November 14, 2016 07:34 AM
Oklahoma was geographically divided on a "Right to Farm" vote for State Question 777.

State Question 777, the failed ballot measure on embedding rights to farmers and ranchers in the state constitution, divided Oklahoma along geographic lines.

County-by-county results show the measure had strong support in western Oklahoma, a stronghold for cattle ranching and pork production.

However, large portions of eastern Oklahoma and urban areas voted State Question 777 down.

SQ 777 ultimately failed with 568,891 or 39.7 percent voting in favor of the measure, and 863,752 or 60.3 percent opposed, The Oklahoman reports.

The Oklahoma Panhandle voted solidly in favor of the measure. Texas County voted 78 percent in favor. The Texas County economy is buttressed by pork production. Guymon is home to the large Seaboard Foods pork production plant, which processes about 5.5 million market hogs a year, according to the company's website.

Large numbers of voters came out against the measure in both the Tulsa and Oklahoma City metropolitan areas. In Oklahoma County, 69 percent opposed the measure.

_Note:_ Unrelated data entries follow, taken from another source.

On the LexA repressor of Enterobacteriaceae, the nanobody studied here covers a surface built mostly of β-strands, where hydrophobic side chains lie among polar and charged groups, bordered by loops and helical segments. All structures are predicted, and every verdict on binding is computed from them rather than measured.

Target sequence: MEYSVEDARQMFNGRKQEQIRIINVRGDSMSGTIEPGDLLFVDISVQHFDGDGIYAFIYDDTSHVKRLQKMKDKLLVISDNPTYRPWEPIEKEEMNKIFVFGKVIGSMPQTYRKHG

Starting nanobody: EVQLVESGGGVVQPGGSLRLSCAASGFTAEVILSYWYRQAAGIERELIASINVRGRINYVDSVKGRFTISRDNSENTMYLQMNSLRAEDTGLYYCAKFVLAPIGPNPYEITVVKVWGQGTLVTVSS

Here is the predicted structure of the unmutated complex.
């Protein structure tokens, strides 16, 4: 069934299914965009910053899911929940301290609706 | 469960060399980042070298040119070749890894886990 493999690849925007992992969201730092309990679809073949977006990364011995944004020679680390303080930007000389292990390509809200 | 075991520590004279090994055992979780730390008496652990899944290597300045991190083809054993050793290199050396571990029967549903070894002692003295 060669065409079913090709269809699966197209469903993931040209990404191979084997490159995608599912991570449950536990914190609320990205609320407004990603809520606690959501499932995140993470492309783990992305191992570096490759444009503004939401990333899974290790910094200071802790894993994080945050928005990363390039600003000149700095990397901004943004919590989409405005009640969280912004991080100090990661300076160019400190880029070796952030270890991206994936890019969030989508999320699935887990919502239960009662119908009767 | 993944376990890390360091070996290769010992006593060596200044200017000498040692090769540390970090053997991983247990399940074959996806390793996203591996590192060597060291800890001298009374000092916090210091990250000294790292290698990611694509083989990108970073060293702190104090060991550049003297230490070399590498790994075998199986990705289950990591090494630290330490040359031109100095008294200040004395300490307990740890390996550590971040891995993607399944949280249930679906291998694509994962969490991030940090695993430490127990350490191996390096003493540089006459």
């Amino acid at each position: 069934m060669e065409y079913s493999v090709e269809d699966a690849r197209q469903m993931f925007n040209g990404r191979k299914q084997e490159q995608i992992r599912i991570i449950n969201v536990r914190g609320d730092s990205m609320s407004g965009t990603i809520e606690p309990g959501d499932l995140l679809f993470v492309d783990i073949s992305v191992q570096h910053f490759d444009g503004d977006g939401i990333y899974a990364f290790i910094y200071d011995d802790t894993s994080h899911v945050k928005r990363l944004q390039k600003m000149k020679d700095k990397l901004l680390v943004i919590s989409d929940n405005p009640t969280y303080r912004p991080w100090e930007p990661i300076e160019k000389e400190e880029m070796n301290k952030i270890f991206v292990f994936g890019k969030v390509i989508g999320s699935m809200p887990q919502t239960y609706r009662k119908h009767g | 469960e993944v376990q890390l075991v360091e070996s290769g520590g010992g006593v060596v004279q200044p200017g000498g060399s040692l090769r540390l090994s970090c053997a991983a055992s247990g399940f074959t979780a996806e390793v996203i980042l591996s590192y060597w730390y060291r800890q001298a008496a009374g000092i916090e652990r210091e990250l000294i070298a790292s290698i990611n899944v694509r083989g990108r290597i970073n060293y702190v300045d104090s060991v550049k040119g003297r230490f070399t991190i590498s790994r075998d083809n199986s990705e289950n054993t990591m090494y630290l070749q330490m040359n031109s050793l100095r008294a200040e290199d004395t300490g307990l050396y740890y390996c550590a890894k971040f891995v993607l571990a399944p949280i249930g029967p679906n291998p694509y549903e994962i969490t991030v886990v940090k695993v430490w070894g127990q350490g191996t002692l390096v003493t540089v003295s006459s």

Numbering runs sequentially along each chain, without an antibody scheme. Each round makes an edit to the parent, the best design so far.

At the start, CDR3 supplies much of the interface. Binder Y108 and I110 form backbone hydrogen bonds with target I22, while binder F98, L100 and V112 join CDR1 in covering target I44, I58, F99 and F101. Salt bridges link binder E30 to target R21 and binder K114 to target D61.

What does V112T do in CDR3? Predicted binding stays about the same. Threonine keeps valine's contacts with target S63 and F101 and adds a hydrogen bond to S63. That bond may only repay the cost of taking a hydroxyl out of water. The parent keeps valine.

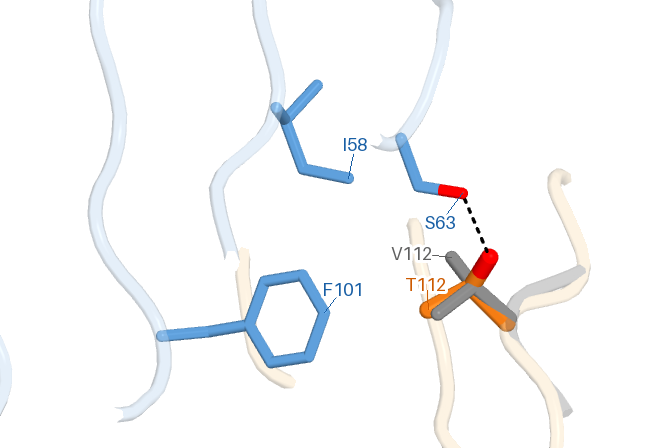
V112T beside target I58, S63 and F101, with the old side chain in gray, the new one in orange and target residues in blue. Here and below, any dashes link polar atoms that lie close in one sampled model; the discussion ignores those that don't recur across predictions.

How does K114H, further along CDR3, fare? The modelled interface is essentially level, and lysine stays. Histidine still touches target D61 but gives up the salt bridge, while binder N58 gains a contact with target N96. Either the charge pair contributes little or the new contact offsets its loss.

Monte Tucker, a fourth-generation farmer and rancher in Sweetwater, said he believes urban voters did not fully understand the issue. He and other farmers who supported the measure fear animal welfare and environmental groups will push legislation in the state regulating everything from the size of chicken cages to methane emissions from cows.

Tucker also sits on the board of directors for the Oklahoma Farm Bureau, a major proponent of SQ 777.

"We've got to do a better job of reaching our urban consumers," Tucker said. "They are totally disconnected from what and where and how their food is produced."

Western Oklahoma also was insulated from the numerous television ads that SQ 777 opposition groups purchased in the Tulsa and Oklahoma City markets in the weeks running up to the election, Tucker said.

Much of the eastern half of the state voted against the measure, including the poultry producing areas like McCurtain County in far southeast Oklahoma.

Former Oklahoma Attorney General Drew Edmondson believes voters in the eastern part of the state were swayed to vote against SQ 777 over water pollution issues.

Edmondson leads the Oklahoma Stewardship Council, the coalition opposition group to SQ 777.

"Our rural vote was mostly in northeast Oklahoma and southeast Oklahoma," Edmondson said. "Western Oklahoma is probably far more interested in obtaining water than worrying about the quality of water they have."

Tom Buchanan, president of the Oklahoma Farm Bureau, said opposition groups played on urban voters fears in television and social media campaigns to secure votes. "Those metro areas really bought into that opposition story based on fearmongering and falsehoods," he said.